Towards One Health disease surveillance: The Southern African Centre for Infectious Disease Surveillance approach
2012
Karimuribo, Esron D.(Southern African Centre for Infectious Disease Surveillance) | Sayalel, Kuya(Ngorongoro Conservation Area Authority) | Beda, Eric(Southern African Centre for Infectious Disease Surveillance) | Short, Nick(Royal Veterinary College) | Wambura, Philemon(Southern African Centre for Infectious Disease Surveillance) | Mboera, Leonard G.(National Institute for Medical Research) | Kusiluka, Lughano J.M.(The Open University of Tanzania) | Rweyemamu, Mark M.(Southern African Centre for Infectious Disease Surveillance)

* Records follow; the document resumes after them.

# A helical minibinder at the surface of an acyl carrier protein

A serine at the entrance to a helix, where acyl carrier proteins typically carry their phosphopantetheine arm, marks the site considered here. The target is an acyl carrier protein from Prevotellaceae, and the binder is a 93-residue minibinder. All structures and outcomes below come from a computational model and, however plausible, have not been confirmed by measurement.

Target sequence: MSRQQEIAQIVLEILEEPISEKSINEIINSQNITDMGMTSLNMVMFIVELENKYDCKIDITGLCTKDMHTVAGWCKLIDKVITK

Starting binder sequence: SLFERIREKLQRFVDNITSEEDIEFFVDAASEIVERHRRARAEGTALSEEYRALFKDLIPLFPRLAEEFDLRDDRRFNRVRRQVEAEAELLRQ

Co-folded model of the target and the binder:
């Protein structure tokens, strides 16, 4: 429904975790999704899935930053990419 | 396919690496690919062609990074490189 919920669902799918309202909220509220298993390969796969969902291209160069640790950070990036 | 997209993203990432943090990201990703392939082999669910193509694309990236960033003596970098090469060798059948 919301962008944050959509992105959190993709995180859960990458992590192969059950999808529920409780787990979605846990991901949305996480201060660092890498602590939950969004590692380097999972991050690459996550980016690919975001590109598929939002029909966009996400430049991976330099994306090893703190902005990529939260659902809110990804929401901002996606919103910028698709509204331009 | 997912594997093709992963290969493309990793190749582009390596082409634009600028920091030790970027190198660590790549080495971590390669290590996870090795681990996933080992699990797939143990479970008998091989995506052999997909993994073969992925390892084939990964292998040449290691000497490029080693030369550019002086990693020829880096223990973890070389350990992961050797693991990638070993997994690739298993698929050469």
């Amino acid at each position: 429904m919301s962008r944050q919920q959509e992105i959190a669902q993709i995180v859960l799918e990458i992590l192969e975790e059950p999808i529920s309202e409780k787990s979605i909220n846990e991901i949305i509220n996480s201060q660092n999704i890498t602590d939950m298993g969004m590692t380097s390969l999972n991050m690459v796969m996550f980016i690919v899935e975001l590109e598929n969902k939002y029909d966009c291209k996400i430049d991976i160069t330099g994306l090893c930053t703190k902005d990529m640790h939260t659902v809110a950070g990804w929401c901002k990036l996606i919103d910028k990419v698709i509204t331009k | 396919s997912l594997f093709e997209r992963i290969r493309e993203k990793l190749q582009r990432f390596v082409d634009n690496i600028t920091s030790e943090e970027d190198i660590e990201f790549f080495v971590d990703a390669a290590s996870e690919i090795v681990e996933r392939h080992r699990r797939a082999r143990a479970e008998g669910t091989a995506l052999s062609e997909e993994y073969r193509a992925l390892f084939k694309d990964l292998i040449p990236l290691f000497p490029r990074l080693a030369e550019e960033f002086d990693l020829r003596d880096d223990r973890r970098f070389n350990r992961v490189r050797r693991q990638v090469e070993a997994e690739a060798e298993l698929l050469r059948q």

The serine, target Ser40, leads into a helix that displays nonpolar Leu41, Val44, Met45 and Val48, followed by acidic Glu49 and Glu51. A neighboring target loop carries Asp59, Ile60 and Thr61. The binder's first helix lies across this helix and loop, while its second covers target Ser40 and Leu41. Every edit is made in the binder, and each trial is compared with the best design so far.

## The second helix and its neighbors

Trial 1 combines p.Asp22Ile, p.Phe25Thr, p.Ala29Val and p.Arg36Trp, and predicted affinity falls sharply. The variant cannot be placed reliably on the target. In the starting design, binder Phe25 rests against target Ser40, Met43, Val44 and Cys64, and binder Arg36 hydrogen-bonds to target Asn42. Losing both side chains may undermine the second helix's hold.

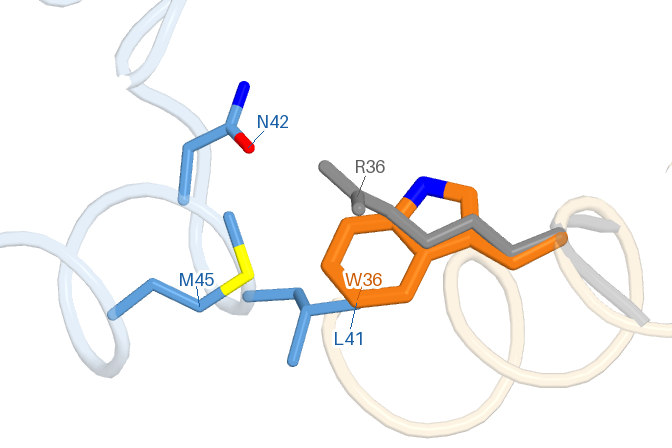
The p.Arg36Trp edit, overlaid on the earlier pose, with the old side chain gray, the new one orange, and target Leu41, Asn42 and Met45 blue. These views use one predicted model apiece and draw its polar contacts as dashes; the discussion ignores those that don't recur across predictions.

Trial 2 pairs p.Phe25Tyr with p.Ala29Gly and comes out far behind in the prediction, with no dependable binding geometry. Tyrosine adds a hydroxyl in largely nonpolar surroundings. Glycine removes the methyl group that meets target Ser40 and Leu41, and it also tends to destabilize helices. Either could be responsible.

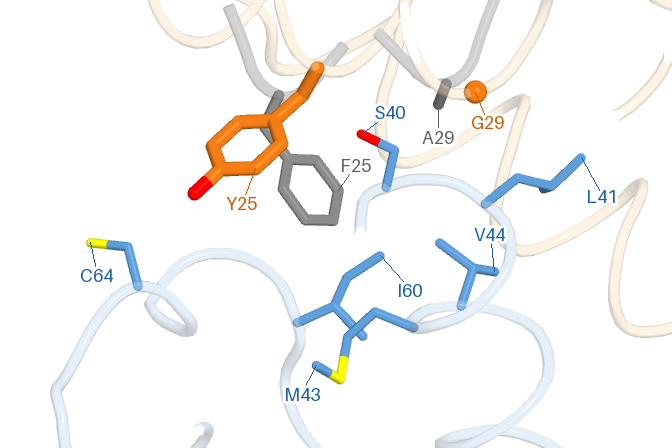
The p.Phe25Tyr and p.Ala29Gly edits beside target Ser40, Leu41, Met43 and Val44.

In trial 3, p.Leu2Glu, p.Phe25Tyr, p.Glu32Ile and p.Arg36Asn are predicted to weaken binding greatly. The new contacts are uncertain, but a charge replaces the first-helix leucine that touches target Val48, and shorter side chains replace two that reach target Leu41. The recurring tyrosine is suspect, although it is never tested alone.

Africa has the highest burden of infectious diseases in the world and yet the least capacity for its risk management. It has therefore become increasingly important to search for 'fit-for-purpose' approaches to infectious disease surveillance and thereby targeted disease control. The fact that the majority of human infectious diseases are originally of animal origin means we have to consider One Health (OH) approaches which require inter-sectoral collaboration for custom-made infectious disease surveillance in the endemic settings of Africa. A baseline survey was conducted to assess the current status and performance of human and animal health surveillance systems and subsequently a strategy towards OH surveillance system was developed. The strategy focused on assessing the combination of participatory epidemiological approaches and the deployment of mobile technologies to enhance the effectiveness of disease alerts and surveillance at the point of occurrence, which often lies in remote areas. We selected three study sites, namely the Ngorongoro, Kagera River basin and Zambezi River basin ecosystems. We have piloted and introduced the next-generation Android mobile phones running the EpiCollect application developed by Imperial College to aid geo-spatial and clinical data capture and transmission of this data from the field to the remote Information Technology (IT) servers at the research hubs for storage, analysis, feedback and reporting. We expect that the combination of participatory epidemiology and technology will significantly improve OH disease surveillance in southern Africa.